Описательная статистика

Допустим, вы изучаете новый набор данных. Есть много разных способов статистически описать данные и почувствовать их. Например:

  • Подсчитывать
  • Имею в виду
  • Стандартное отклонение
  • Минимальное значение
  • Распределение 25-го квартиля
  • Распределение 50-го квартиля (Медиана)
  • Распределение 75-го квартиля
  • Максимальное значение

Чтобы собрать эту информацию в SQL, вы должны написать что-то вроде этого:

SELECT ROUND(MIN(first_class_rev)::numeric, 2) AS min,
           ROUND(PERCENTILE_CONT(0.25) WITHIN
                 GROUP (ORDER BY first_class_rev)::numeric, 2) AS pc25,
           ROUND(PERCENTILE_CONT(0.50) WITHIN
                 GROUP (ORDER BY first_class_rev)::numeric, 2) AS median,
           ROUND(AVG(first_class_rev)::numeric, 2) AS mean,
           ROUND(PERCENTILE_CONT(0.75) WITHIN
                 GROUP (ORDER BY first_class_rev)::numeric, 2) AS pc75,
           ROUND(MAX(first_class_rev)::numeric, 2) AS max
    FROM andreyex.flight_revenue

 

Но, возможно, вы не хотите печатать весь этот код.
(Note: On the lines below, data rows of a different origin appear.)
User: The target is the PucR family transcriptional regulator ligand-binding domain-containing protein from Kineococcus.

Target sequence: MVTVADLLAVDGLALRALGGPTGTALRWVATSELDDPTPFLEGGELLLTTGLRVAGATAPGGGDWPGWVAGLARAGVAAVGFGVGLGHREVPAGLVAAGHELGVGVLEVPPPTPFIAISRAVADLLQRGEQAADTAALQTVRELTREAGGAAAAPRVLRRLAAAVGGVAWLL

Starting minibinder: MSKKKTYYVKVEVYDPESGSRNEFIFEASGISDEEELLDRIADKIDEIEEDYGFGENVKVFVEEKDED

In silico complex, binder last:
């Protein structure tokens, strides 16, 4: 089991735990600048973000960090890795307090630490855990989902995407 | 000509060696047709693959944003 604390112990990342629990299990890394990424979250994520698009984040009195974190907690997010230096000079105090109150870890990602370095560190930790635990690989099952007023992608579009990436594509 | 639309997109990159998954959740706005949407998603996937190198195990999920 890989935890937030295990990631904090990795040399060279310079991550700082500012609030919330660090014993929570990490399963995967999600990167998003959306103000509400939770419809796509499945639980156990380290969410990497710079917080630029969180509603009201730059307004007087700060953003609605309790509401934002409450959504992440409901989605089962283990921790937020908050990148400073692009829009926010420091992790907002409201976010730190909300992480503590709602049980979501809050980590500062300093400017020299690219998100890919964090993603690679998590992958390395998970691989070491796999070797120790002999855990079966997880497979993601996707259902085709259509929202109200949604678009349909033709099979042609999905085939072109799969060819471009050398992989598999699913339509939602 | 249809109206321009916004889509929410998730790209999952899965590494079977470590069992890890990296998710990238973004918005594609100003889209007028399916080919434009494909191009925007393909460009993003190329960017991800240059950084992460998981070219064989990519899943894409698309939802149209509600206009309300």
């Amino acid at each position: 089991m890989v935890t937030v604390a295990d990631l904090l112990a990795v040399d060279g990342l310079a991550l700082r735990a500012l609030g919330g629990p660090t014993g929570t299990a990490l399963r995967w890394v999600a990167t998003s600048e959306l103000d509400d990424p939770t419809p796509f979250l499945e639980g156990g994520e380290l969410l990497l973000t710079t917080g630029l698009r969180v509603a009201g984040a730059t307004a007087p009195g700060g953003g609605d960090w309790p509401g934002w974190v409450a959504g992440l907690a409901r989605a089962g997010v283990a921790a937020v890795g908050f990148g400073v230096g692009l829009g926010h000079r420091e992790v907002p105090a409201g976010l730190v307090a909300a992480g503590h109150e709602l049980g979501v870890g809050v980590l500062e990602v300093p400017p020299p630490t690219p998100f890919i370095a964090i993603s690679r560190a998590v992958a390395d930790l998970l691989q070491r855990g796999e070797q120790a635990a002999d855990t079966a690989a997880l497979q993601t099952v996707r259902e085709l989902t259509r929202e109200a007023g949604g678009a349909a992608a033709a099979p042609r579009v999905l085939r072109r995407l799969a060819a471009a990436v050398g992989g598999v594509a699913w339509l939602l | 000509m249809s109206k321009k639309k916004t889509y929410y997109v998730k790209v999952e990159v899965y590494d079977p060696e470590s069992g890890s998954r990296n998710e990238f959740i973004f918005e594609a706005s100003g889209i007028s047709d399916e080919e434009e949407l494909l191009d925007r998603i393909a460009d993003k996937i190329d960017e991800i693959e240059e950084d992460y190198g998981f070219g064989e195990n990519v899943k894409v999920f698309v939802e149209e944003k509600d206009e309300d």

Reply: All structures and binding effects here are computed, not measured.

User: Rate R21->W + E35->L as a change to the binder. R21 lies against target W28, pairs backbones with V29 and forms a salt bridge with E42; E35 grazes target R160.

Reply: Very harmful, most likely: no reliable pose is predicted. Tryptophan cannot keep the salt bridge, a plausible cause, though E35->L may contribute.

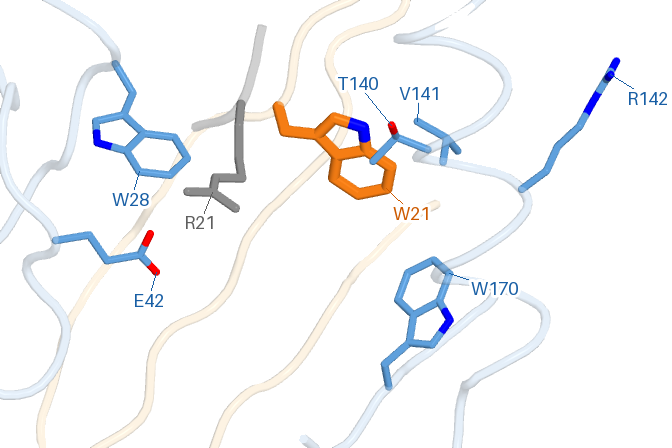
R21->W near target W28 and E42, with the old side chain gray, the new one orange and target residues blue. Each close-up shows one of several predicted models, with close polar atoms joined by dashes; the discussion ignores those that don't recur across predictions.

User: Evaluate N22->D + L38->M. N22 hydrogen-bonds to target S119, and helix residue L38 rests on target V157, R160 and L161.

Вы можете использовать функцию pandas DataFrame.describe(), чтобы получить базовую описательную статистику для базового набора данных.
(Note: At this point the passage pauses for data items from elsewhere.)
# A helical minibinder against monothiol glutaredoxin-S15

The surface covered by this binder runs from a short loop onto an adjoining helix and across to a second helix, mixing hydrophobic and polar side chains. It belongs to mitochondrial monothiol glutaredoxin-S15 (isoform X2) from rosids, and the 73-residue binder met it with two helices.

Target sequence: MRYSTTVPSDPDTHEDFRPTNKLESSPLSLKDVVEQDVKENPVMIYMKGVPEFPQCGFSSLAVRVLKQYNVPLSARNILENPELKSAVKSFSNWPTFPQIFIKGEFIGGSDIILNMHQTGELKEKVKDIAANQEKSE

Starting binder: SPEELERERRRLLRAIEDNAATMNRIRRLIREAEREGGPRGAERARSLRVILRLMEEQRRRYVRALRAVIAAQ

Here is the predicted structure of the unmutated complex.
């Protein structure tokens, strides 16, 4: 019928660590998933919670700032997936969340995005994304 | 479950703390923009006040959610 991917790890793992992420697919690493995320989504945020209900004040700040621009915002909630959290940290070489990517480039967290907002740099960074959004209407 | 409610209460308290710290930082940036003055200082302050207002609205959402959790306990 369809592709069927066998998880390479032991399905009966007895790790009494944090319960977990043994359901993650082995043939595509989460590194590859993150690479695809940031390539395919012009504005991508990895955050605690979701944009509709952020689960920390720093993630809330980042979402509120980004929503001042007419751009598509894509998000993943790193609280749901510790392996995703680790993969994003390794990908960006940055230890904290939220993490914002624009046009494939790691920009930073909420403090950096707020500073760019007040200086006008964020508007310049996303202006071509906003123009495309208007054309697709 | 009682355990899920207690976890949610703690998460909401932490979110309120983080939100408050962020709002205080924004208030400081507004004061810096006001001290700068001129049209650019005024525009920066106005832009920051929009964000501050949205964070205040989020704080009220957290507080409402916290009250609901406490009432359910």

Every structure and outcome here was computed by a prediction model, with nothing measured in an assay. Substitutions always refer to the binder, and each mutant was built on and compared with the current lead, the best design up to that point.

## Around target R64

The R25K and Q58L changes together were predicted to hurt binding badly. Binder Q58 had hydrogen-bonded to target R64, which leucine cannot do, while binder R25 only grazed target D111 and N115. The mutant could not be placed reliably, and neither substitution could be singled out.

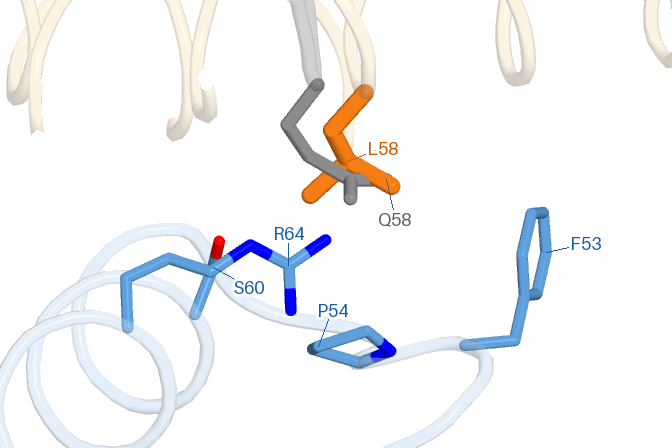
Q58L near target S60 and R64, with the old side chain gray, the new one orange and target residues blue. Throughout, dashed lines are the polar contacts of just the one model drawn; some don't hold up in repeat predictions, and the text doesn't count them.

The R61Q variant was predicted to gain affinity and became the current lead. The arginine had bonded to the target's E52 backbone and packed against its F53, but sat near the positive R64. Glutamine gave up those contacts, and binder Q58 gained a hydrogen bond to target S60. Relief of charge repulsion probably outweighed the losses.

datasets['Python Input'].describe().round(1)

 

Скользящие средние

Теперь предположим, что вы хотите вычислить скользящие средние, чтобы получить четкое среднее для постоянно меняющихся входных данных. Скользящие средние служат для сглаживания резких спадов и скачков в ваших данных, так что долгосрочные тренды могут стать более заметными.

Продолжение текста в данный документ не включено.